P. Existe algum precedente para o que está acontecendo?
R. Nunca vi nada parecido na minha vida. É inédito.
P. Como você descreveria a situação atual da comunidade acadêmica do país?
R. Em sua maioria, esses ataques são injustificados. Com esses orçamentos, o governo está disparando uma metralhadora contra todos. Ninguém faria isso com suas finanças pessoais. É inconcebível.
P. Que outros impactos esses cortes podem ter na NASA e em outras agências públicas?
R. O efeito será devastador. Primeiro, sobre a força de trabalho, especialmente as gerações mais jovens. São elas que precisam fazer as descobertas do futuro, e essa oportunidade está sendo negada a elas. Essas pessoas estão perdendo seus empregos e provavelmente irão para outro país. Além disso, os Estados Unidos se beneficiam enormemente de jovens de outros países que vêm estudar e, em muitos casos, permanecem como professores e pesquisadores nas melhores universidades do país, como o MIT. Basta olhar para o número de ganhadores do Prêmio Nobel dos Estados Unidos que nasceram fora do país; é enorme. No meu próprio grupo de pesquisa, temos alunos brilhantes que vão retornar aos seus países devido à incerteza que enfrentam aqui.
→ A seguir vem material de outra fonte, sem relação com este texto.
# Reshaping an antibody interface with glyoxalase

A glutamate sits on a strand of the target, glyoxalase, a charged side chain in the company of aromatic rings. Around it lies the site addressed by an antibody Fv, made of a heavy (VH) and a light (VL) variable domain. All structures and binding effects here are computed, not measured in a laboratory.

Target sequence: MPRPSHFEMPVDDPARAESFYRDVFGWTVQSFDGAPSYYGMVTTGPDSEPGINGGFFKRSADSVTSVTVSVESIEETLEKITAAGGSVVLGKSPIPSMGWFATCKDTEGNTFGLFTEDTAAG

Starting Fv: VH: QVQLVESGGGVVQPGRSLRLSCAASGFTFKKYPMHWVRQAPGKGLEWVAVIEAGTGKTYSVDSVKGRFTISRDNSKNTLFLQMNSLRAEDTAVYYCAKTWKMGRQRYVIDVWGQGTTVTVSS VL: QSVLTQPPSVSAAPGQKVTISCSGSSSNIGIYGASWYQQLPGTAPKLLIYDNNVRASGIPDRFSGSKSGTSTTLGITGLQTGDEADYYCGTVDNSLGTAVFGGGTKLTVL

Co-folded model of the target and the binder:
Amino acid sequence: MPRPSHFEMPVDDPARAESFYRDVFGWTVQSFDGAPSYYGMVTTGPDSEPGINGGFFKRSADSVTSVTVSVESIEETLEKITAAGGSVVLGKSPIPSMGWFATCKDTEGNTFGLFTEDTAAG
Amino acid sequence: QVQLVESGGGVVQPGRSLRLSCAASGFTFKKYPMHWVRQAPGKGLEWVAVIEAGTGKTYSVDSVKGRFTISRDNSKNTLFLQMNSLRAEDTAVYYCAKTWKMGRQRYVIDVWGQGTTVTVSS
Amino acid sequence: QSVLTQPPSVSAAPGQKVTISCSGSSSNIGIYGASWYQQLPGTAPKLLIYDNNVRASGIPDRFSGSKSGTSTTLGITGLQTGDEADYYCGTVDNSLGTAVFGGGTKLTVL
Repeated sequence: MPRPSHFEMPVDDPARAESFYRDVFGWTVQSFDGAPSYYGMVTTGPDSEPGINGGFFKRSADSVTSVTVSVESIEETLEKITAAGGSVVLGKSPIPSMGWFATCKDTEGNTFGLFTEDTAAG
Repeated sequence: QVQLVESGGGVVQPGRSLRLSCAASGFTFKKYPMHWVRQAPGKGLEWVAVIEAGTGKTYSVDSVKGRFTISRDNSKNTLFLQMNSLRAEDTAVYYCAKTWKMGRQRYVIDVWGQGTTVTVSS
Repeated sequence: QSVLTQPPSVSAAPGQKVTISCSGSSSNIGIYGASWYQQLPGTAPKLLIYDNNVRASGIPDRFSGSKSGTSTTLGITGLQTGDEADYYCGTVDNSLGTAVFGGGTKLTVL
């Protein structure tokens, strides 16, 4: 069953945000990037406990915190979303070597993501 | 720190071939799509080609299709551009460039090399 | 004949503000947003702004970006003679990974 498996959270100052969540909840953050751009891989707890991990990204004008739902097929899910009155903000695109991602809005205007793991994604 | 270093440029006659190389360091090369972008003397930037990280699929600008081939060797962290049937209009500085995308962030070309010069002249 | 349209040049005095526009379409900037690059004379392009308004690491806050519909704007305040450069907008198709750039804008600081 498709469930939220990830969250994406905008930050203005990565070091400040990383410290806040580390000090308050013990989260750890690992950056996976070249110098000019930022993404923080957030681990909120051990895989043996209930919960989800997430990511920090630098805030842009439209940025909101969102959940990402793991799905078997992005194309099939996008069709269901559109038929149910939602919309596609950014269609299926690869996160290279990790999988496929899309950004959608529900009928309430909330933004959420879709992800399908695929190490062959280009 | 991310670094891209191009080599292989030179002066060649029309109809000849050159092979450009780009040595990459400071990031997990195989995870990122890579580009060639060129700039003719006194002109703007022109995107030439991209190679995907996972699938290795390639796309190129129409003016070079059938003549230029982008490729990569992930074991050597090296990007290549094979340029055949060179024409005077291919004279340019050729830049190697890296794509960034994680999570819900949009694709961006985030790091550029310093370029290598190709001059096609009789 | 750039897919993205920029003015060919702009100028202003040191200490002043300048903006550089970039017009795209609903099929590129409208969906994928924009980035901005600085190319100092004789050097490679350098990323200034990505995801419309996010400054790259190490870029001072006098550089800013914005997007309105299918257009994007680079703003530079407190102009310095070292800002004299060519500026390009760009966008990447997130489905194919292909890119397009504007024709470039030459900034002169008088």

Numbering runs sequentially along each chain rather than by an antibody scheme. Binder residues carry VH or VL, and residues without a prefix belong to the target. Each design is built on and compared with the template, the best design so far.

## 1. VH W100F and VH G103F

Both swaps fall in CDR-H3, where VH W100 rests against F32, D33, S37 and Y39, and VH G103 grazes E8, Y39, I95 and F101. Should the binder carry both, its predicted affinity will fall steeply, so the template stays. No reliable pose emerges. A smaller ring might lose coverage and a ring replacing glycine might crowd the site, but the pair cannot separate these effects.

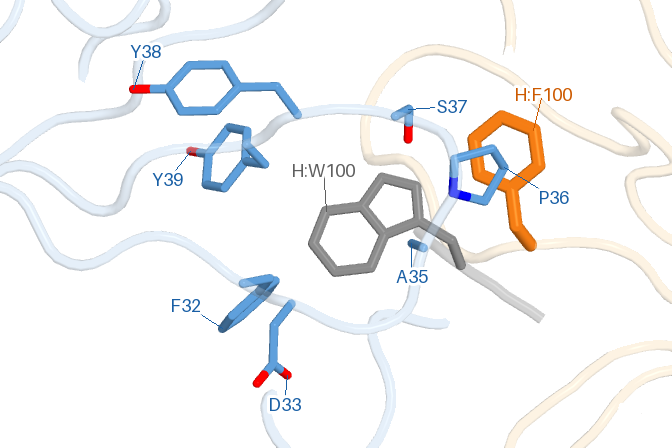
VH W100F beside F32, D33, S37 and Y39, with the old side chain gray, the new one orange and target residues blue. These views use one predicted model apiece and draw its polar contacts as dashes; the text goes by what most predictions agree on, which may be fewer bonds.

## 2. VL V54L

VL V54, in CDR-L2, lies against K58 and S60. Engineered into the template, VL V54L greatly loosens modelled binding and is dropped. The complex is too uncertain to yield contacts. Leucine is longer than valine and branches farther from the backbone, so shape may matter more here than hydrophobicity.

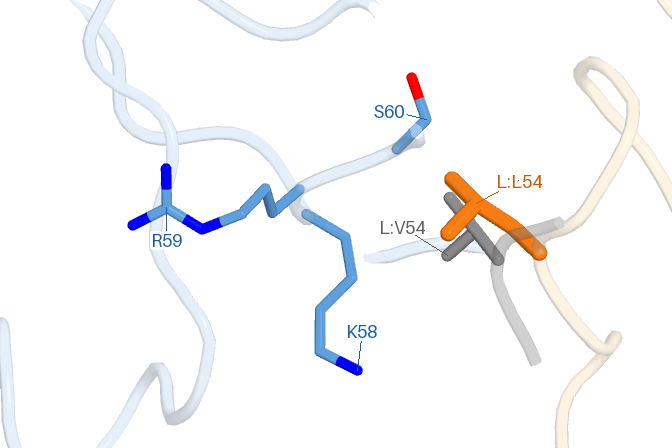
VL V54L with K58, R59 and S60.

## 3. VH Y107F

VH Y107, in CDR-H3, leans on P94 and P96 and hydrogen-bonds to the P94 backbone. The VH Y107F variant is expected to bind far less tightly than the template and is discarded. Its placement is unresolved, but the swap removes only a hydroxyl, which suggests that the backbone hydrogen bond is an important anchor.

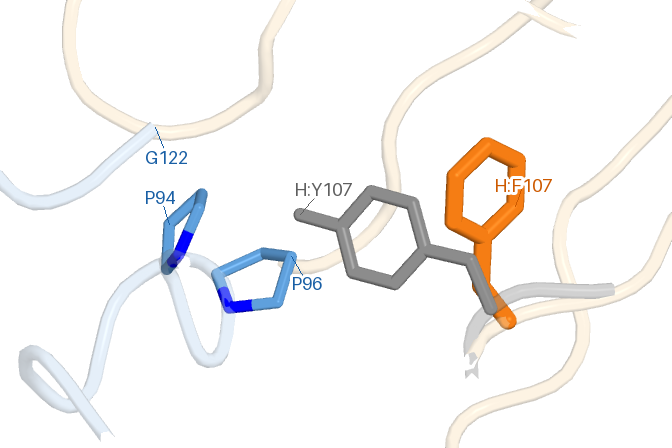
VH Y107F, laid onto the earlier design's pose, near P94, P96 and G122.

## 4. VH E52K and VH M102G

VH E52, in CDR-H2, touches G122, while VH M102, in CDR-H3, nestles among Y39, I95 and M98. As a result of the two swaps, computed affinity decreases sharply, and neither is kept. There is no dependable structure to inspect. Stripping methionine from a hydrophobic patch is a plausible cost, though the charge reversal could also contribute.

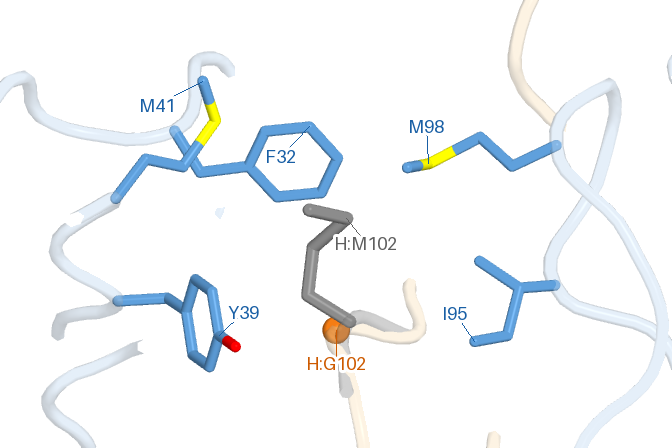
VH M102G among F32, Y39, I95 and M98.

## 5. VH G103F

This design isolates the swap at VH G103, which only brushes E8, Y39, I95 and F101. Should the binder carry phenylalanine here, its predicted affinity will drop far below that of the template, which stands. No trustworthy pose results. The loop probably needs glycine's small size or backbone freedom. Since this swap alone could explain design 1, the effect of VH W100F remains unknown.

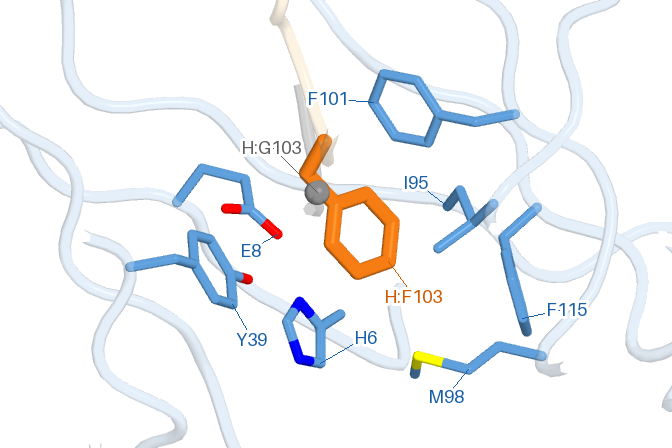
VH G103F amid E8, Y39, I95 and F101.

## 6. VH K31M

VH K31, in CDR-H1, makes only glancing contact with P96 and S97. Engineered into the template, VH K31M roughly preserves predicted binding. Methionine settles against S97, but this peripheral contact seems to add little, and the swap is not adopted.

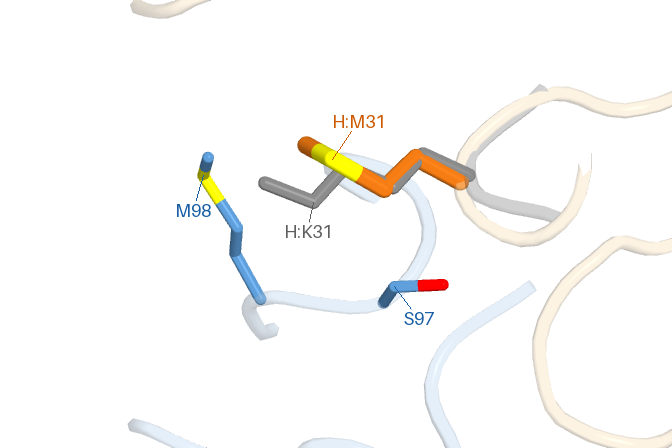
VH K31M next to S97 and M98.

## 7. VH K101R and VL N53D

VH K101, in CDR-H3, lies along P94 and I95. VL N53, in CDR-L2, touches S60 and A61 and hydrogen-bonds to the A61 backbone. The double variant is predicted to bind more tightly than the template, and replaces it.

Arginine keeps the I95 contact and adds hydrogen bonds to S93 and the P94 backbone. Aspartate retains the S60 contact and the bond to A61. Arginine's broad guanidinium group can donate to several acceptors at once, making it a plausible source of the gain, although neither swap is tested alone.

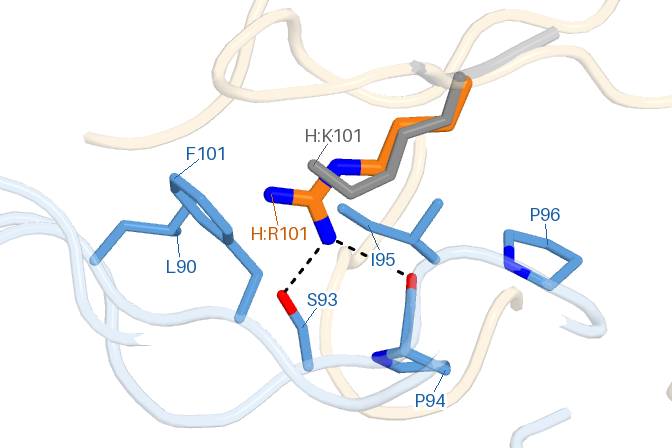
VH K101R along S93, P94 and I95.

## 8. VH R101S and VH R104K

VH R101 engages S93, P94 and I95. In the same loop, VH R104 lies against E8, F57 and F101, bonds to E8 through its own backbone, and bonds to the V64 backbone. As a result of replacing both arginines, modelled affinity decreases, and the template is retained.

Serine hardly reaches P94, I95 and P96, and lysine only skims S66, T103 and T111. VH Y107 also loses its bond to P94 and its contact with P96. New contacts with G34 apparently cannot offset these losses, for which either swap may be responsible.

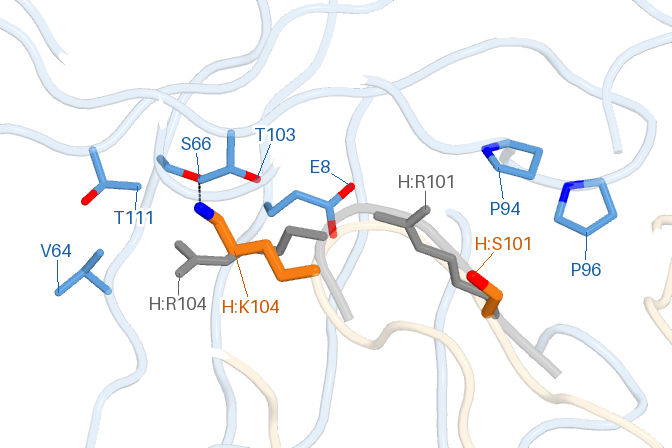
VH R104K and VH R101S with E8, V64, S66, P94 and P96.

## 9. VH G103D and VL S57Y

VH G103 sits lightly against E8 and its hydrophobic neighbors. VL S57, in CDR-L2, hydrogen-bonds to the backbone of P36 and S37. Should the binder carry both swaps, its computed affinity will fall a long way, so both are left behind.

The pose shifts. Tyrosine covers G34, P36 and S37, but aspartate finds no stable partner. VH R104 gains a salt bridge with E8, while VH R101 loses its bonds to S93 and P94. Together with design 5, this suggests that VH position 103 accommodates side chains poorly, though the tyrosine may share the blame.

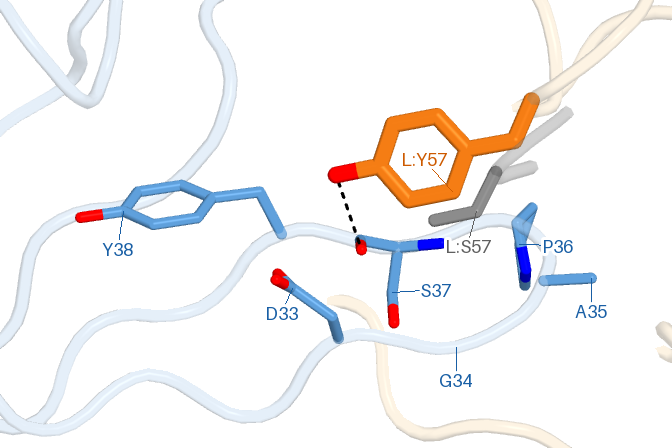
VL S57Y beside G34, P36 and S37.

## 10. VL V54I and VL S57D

P. Há medo de retaliação do governo?
R. Sim, existe. Se os cientistas de um país não conseguem dizer a verdade, então fracassamos como sociedade. As universidades estão sob ataque; há uma guerra aberta entre Harvard e o governo. Eu nasci e cresci nos Estados Unidos. As universidades eram a joia da coroa, uma das coisas que tornaram nosso país mais forte, tanto para a segurança nacional quanto para o avanço da ciência. E tudo isso está em risco por causa de políticos que ignoram as consequências de suas ações.
P. Você conheceu muitos presidentes dos EUA. O que acha de Trump?
R. Tenho vergonha de os Estados Unidos terem eleito um presidente que celebra a ignorância, que é o que Trump faz. Decisões sobre política científica devem ser reservadas para especialistas. Todos nós aceitamos que os orçamentos não são infinitos, mas eles devem ser administrados de forma inteligente, não imprudente.
P. Há alguma esperança de que a situação possa ser revertida?
R. Muitos dos meus colegas no MIT e em outras instituições estão dispostos a se reunir com o governo Trump para tomar as melhores decisões possíveis. Qualquer coisa é melhor do que a política da metralhadora. Não acredito que a comunidade científica se tornará uma fervorosa apoiadora de Trump, mas podemos ajudar a administrar o orçamento sem sacrificar futuros trabalhadores e descobertas científicas.

P. Você acha que o governo Trump concordará em sentar e negociar?
R. Não sei. É difícil ser otimista neste momento. Mas acredito que um acordo será alcançado por ambas as partes. A Academia Nacional de Ciências dos Estados Unidos tentou sentar e negociar com o governo. Ainda é muito cedo para saber os resultados.
P. O que você diria aos jovens pesquisadores que você mencionou?
A. Trabalhar com ciência é um privilégio. Temos a capacidade de abrir portas que desconhecíamos, descobrindo coisas novas sobre a formação de planetas e galáxias, por exemplo. Nos últimos 50 anos, nosso conhecimento sobre o universo aumentou pelo menos 1.000 vezes. Poder participar disso é maravilhoso. Encorajo os jovens, e todos que desejam fazer parte disso, a persistirem. Estes são tempos difíceis, mas vamos superá-los. A ciência sempre continuará a progredir, porque essa é a natureza da curiosidade humana. Essas tentativas de amputá-la arbitrariamente não terão sucesso. No final, a ignorância não triunfará sobre a verdade.